(Records from a data collection)
[Start of section]
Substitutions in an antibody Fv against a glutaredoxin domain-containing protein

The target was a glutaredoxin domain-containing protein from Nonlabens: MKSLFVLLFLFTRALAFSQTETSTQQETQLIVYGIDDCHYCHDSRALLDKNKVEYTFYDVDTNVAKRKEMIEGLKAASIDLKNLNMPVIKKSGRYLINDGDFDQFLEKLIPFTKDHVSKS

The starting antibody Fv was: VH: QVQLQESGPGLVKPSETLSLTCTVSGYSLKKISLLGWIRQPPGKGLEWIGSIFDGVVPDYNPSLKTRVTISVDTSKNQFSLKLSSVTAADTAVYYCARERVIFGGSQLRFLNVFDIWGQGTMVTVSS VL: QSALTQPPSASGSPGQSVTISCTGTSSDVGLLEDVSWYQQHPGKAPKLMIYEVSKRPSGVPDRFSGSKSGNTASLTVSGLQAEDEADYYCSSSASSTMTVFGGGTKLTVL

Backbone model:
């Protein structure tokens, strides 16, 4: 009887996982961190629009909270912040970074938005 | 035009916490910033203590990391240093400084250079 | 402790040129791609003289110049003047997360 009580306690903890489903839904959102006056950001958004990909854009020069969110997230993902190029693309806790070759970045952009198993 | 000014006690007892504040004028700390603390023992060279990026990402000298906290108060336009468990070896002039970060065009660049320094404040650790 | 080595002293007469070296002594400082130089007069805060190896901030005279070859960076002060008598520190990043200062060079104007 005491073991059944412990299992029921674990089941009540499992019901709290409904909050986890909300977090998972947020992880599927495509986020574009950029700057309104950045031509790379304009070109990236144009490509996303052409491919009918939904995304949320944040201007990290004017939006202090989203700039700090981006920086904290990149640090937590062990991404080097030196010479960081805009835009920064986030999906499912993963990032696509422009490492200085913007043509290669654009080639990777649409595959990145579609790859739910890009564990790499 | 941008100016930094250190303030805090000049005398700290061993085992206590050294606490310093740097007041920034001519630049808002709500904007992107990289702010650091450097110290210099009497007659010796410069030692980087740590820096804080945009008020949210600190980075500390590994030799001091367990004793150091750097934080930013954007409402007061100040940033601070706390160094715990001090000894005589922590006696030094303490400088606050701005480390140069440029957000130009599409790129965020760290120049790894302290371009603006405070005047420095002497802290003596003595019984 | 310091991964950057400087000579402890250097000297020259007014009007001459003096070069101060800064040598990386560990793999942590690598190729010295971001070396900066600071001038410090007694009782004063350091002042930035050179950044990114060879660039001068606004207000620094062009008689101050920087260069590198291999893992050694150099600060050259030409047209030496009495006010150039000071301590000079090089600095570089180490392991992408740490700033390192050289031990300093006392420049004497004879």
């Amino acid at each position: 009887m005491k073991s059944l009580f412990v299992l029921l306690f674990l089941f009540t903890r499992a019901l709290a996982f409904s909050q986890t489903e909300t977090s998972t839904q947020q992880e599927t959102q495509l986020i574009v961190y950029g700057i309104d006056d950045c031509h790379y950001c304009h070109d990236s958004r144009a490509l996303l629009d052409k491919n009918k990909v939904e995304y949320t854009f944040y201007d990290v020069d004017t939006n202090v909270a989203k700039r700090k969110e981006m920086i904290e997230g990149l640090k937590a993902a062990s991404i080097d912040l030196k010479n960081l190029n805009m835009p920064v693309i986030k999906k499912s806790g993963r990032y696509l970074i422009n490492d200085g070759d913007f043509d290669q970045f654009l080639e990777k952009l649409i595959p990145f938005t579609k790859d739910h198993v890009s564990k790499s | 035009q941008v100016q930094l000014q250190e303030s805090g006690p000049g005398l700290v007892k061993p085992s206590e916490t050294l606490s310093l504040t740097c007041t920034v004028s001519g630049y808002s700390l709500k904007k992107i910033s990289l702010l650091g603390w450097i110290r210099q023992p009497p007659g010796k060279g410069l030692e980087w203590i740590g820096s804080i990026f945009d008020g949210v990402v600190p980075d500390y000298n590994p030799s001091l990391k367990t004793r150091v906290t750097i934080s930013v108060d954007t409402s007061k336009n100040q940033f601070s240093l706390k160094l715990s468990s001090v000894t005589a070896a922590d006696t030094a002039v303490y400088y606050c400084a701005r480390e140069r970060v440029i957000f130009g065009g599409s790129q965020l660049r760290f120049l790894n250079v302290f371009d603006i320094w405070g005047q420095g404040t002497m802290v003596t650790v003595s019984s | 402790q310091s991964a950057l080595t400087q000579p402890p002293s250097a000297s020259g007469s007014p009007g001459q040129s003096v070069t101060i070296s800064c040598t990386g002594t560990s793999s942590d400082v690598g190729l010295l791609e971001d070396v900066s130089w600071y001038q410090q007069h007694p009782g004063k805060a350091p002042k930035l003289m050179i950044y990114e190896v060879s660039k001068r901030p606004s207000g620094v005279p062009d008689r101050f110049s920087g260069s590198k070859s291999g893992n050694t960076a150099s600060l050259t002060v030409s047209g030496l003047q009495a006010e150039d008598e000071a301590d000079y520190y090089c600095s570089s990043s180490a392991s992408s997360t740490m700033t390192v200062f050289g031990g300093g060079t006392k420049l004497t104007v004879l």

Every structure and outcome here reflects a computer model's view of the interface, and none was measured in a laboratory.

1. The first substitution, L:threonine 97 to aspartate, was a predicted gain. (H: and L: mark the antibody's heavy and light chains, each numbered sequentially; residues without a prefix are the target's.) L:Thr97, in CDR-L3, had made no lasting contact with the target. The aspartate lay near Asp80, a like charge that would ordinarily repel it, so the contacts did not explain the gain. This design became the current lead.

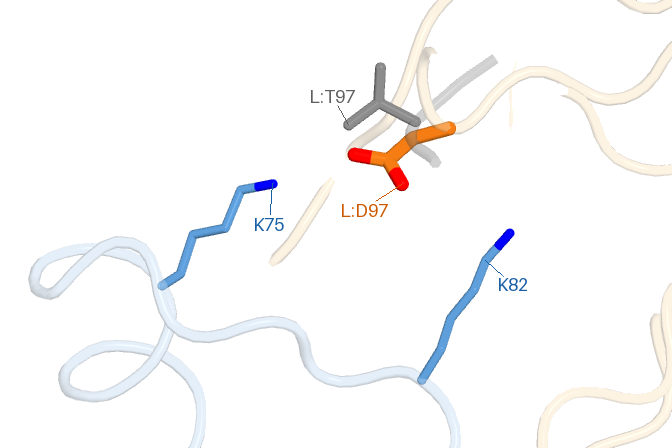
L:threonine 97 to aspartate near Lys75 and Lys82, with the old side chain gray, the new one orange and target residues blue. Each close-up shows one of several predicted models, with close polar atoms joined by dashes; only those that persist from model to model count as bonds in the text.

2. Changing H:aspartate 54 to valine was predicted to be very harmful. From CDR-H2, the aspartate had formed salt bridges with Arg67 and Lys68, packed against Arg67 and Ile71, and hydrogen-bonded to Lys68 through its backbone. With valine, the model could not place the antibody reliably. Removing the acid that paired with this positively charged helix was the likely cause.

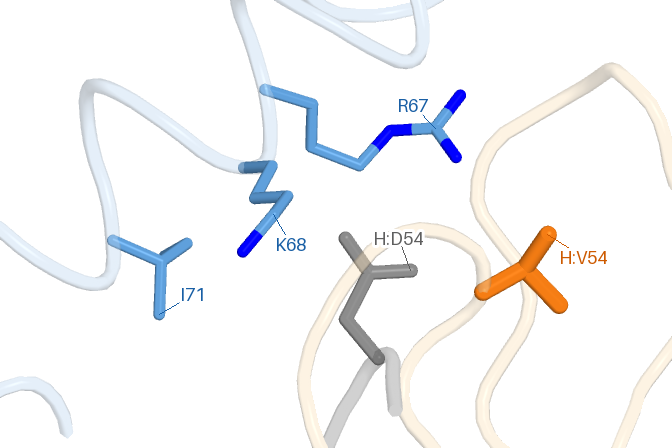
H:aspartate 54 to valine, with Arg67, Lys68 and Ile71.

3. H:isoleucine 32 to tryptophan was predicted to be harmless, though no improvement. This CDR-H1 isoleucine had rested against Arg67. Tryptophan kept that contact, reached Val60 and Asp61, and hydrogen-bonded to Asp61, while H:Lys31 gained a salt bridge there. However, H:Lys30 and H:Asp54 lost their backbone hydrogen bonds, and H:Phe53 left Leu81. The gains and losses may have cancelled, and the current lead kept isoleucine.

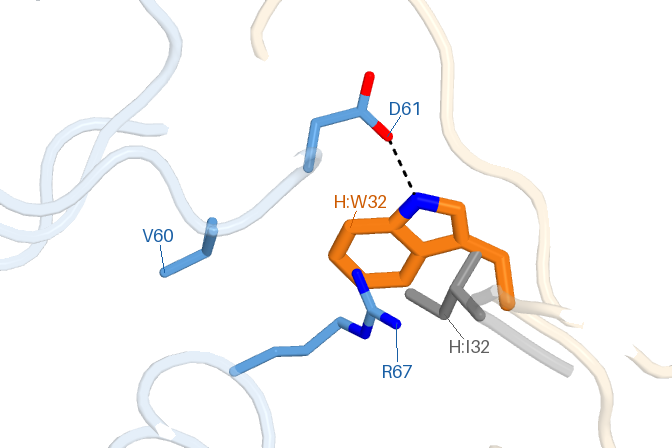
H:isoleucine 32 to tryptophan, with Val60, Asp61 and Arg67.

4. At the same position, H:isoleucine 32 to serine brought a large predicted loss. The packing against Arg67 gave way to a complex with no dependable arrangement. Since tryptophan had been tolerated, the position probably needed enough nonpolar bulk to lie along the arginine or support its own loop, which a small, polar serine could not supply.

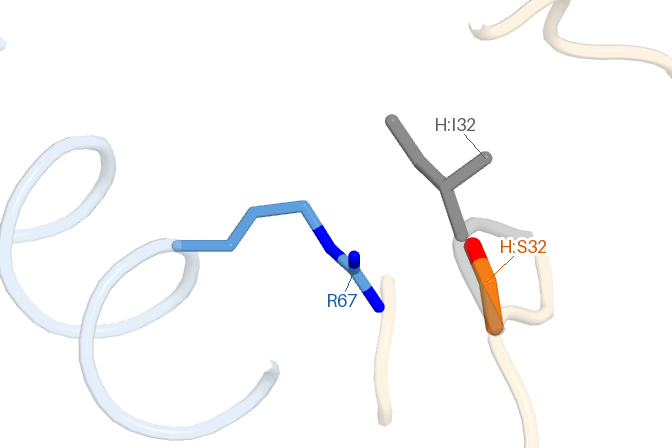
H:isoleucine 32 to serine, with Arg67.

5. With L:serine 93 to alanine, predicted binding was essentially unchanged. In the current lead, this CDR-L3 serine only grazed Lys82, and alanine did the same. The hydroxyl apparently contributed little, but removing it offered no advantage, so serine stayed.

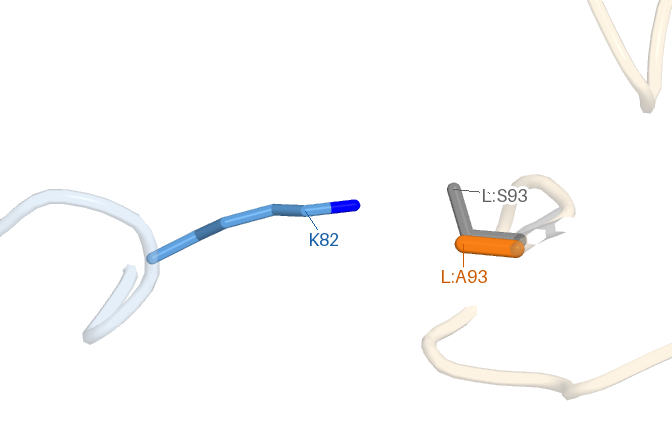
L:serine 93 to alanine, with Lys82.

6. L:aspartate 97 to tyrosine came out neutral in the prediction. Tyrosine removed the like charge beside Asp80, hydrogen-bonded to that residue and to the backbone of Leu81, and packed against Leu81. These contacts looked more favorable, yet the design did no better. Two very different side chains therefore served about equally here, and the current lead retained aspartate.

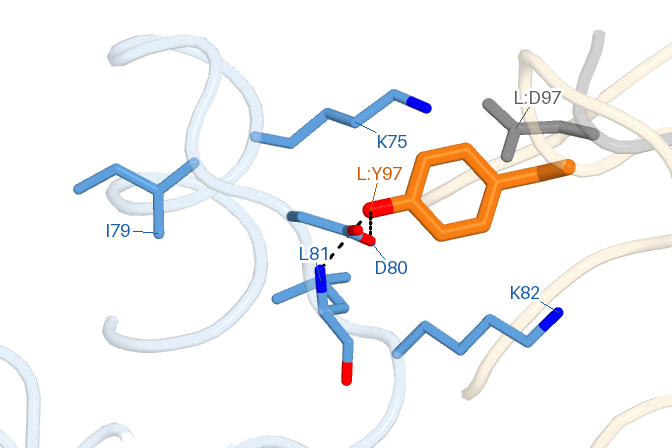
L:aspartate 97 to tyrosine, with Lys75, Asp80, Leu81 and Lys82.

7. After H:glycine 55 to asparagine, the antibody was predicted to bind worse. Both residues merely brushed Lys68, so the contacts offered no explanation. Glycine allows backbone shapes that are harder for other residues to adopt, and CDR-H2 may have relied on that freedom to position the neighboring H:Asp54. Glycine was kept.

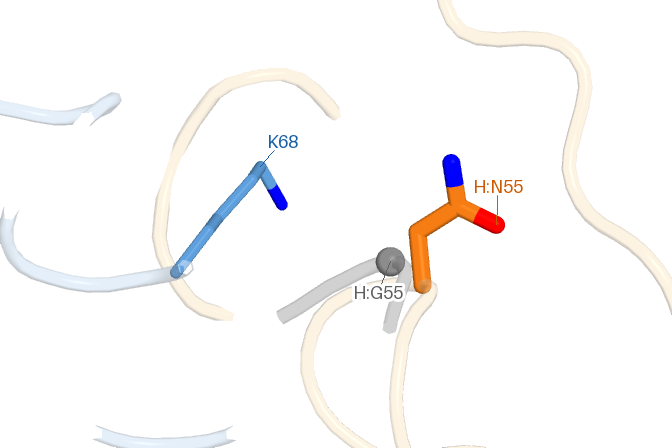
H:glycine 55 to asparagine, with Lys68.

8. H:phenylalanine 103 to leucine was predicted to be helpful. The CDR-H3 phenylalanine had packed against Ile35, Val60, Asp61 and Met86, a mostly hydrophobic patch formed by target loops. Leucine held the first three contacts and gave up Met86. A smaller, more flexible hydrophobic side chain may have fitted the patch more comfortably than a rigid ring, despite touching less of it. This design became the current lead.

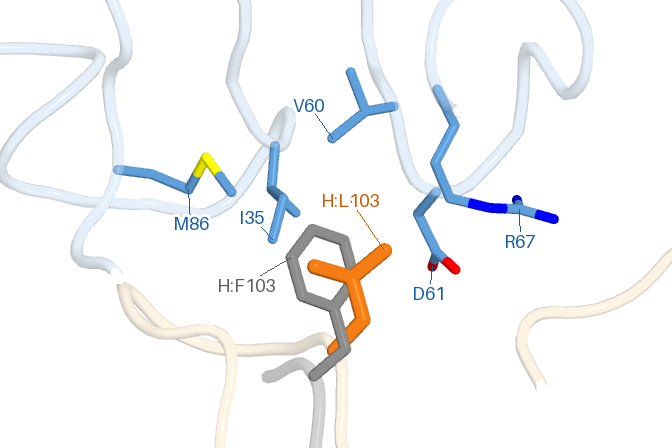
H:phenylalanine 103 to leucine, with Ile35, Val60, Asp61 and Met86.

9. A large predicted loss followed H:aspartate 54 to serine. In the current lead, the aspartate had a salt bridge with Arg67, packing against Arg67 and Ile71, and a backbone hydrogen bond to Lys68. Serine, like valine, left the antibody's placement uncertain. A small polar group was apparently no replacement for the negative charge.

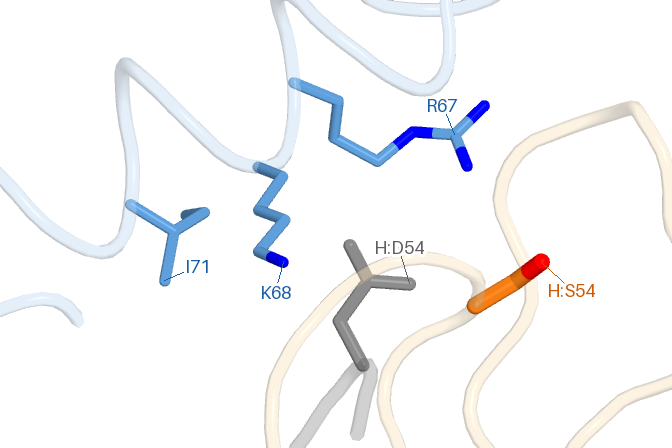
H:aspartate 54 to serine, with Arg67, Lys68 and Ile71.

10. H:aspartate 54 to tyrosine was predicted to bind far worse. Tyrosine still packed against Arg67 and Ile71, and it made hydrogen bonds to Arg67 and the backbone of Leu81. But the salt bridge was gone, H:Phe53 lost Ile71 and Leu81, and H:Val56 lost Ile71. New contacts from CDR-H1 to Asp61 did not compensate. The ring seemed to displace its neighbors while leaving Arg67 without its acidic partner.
[End of section]
**WORK TO COMPLETE**
Where a line of the data above includes "worse", copy that line.

**RESPONSE TO THE TASK**
7. After H:glycine 55 to asparagine, the antibody was predicted to bind worse. Both residues merely brushed Lys68, so the contacts offered no explanation. Glycine allows backbone shapes that are harder for other residues to adopt, and CDR-H2 may have relied on that freedom to position the neighboring H:Asp54. Glycine was kept.
10. H:aspartate 54 to tyrosine was predicted to bind far worse. Tyrosine still packed against Arg67 and Ile71, and it made hydrogen bonds to Arg67 and the backbone of Leu81. But the salt bridge was gone, H:Phe53 lost Ile71 and Leu81, and H:Val56 lost Ile71. New contacts from CDR-H1 to Asp61 did not compensate. The ring seemed to displace its neighbors while leaving Arg67 without its acidic partner.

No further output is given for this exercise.